Al concierto oficial se agregó el ex jefe de las Fuerzas Armadas, Romeo Vásquez Velásquez y la firma de un tratado militar con Israel para asesorar a la milicia y repotenciar los aviones de combate y una flotilla de helicópteros con que cuenta esa rama del ejército hondureño.

Otro jefe castrense de este país, René Osorio Canales, hoy encargado del régimen de Juan Hernández Alvarado en impulsar el cuestionado proyecto de Ciudades Modelo, que cercenan el territorio nacional, aseguró que a la ruptura del balance militar en Centroamérica sucede ante la reticencia del gobierno de Estados Unidos para repotenciar su equipo. Analistas dicen que el lenguaje unionista se extingue de la diplomacia regional cuando cualquiera de sus miembros asume acciones unilaterales de esta naturaleza, que incomodan a países socios en instancias como la Conferencia de Ejércitos de Centroamérica y el Sistema de la Integración Centroamericana, entre otros.

El tema trasciende el propio afán que compras de equipos bélicos debido a que tocan intereses geopolíticos regionales, continentales y globales, en los que se enfrascan Rusia, Estados Unidos y China y otros como Brasil, Colombia y uno que otro de Europa; los primeros representan los principales actores en generar este tipo de escenarios.
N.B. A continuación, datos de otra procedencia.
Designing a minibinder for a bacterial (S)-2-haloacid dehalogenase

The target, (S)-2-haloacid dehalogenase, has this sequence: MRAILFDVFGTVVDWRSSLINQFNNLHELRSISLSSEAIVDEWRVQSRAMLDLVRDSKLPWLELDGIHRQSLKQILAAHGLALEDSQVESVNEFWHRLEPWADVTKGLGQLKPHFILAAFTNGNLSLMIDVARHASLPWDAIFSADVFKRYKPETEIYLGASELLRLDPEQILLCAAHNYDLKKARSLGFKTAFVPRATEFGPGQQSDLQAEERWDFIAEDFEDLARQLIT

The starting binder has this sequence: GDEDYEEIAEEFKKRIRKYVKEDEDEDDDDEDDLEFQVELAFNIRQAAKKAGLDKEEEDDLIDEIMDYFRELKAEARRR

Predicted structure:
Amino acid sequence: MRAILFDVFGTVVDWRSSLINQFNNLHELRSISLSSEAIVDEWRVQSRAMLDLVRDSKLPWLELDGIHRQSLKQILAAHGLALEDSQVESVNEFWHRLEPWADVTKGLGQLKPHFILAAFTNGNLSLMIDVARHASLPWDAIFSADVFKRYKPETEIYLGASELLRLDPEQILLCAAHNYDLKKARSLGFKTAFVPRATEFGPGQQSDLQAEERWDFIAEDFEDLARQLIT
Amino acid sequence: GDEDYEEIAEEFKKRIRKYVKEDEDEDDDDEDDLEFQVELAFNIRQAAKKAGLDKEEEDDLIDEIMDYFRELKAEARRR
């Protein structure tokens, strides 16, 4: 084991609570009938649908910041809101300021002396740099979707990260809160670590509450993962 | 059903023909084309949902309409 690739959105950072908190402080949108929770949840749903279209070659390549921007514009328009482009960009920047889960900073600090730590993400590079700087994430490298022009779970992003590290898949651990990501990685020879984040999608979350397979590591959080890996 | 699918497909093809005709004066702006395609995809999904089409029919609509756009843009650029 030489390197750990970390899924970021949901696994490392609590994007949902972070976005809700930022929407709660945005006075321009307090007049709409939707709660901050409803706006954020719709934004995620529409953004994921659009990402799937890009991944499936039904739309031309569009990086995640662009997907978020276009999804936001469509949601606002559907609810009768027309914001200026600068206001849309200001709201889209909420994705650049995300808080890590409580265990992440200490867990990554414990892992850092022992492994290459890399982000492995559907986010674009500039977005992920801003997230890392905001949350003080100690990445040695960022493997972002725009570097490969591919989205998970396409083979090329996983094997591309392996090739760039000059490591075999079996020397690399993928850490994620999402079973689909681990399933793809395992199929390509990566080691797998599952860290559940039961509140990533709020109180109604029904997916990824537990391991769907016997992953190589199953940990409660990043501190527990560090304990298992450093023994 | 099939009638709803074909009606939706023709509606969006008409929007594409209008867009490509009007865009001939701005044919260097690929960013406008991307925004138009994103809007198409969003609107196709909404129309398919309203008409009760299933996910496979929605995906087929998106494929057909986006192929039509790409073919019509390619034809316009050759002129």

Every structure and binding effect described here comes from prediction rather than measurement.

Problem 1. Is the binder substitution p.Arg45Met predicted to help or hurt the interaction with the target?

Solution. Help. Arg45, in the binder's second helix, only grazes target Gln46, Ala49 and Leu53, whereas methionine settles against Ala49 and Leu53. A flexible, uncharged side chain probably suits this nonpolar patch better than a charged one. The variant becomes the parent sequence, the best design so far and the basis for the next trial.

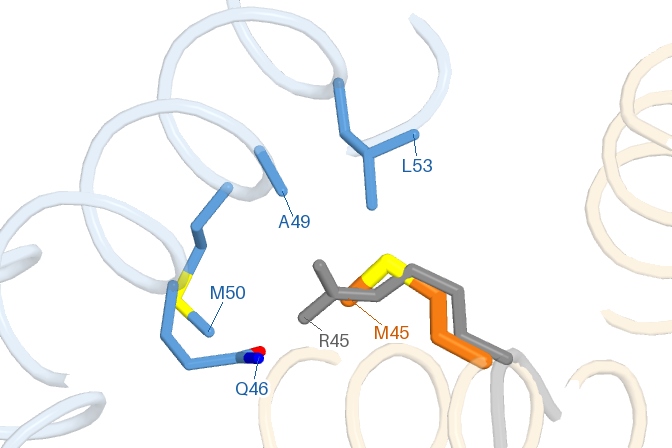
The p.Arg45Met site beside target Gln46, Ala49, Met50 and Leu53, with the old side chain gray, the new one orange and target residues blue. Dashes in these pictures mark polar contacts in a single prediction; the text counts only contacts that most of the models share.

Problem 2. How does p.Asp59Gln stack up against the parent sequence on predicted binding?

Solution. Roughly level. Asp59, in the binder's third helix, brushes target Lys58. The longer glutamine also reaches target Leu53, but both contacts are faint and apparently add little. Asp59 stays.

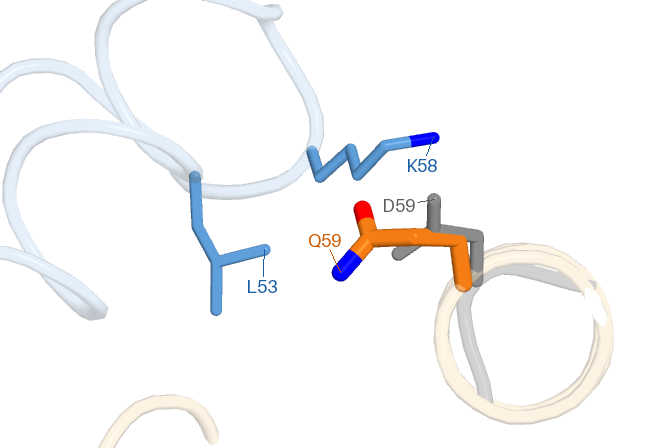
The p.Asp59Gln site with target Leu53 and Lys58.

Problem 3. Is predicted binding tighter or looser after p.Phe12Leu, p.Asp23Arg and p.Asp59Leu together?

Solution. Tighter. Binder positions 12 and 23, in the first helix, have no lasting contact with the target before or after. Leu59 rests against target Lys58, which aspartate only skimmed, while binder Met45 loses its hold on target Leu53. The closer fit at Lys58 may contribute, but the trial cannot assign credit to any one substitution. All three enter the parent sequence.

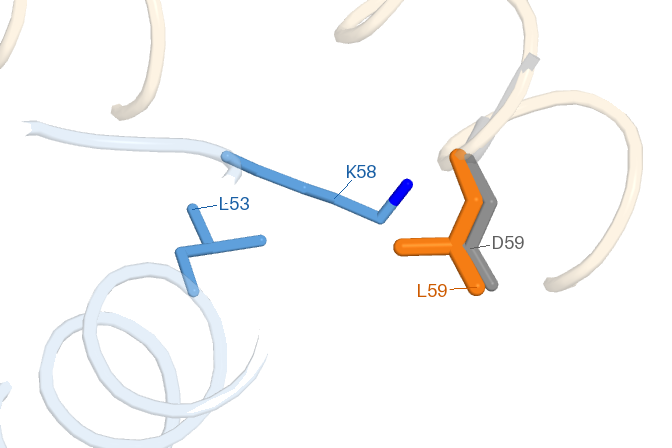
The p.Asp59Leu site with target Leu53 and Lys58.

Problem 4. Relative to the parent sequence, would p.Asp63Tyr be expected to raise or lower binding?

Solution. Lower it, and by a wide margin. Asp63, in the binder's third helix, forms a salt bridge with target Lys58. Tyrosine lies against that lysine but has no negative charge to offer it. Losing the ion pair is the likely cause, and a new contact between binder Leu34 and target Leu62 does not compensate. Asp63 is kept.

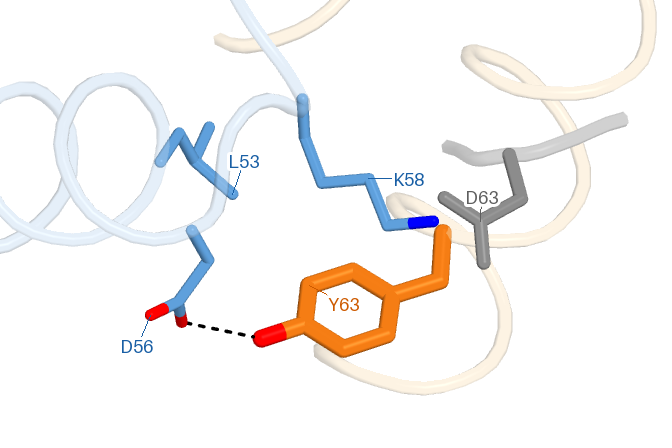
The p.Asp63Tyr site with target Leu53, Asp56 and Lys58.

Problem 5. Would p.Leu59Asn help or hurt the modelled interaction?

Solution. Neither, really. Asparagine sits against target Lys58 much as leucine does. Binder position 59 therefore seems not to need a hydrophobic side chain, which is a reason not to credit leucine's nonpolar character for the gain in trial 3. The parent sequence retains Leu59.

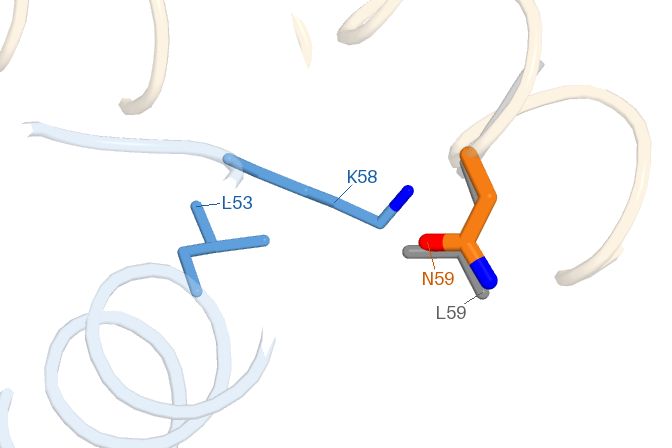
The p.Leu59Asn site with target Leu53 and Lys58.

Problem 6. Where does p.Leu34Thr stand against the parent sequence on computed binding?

El armamentismo guarda connotaciones de control de recursos naturales y zonas territoriales; contener procesos de liberación nacional y de izquierda en América Latina; instalar bases militares; envío de mensajes a decisiones soberanas, como la construcción del canal interoceánico de Nicaragua, financiado con 50 mil millones de dólares por China, para el caso.

En diciembre de 2015 y por 4to año consecutivo, el volumen de negocios de los 100 primeros fabricantes de armas del planeta se contrajo 1,5%; en 2014 alcanzó 401.000 mil millones de dólares, según el Instituto de Investigación de la Paz Internacional de Estocolmo, SIPRI, por sus siglas en inglés.

Las empresas asentadas en Estados Unidos y Europa del Oeste copan más del 80% del mercado mundial de armas. 36 empresas que representan el resto del mundo vieron subir sus ingresos un 25% el año pasado, merced a una explosión de casi un 50% de las ventas de la industria de Rusia, que figura con 19 constructores y sus filiales en el palmarés del SIPRI.

La superioridad armada únicamente beneficia a quienes las producen y venden; los países más empobrecidos del mundo, sean de África, Asia o América están en la fila de los principales clientes que aportan importantes recursos mientras sus pueblos decaen ante problemas de salud, magros ingresos, poca educación, inseguridad y violencia social.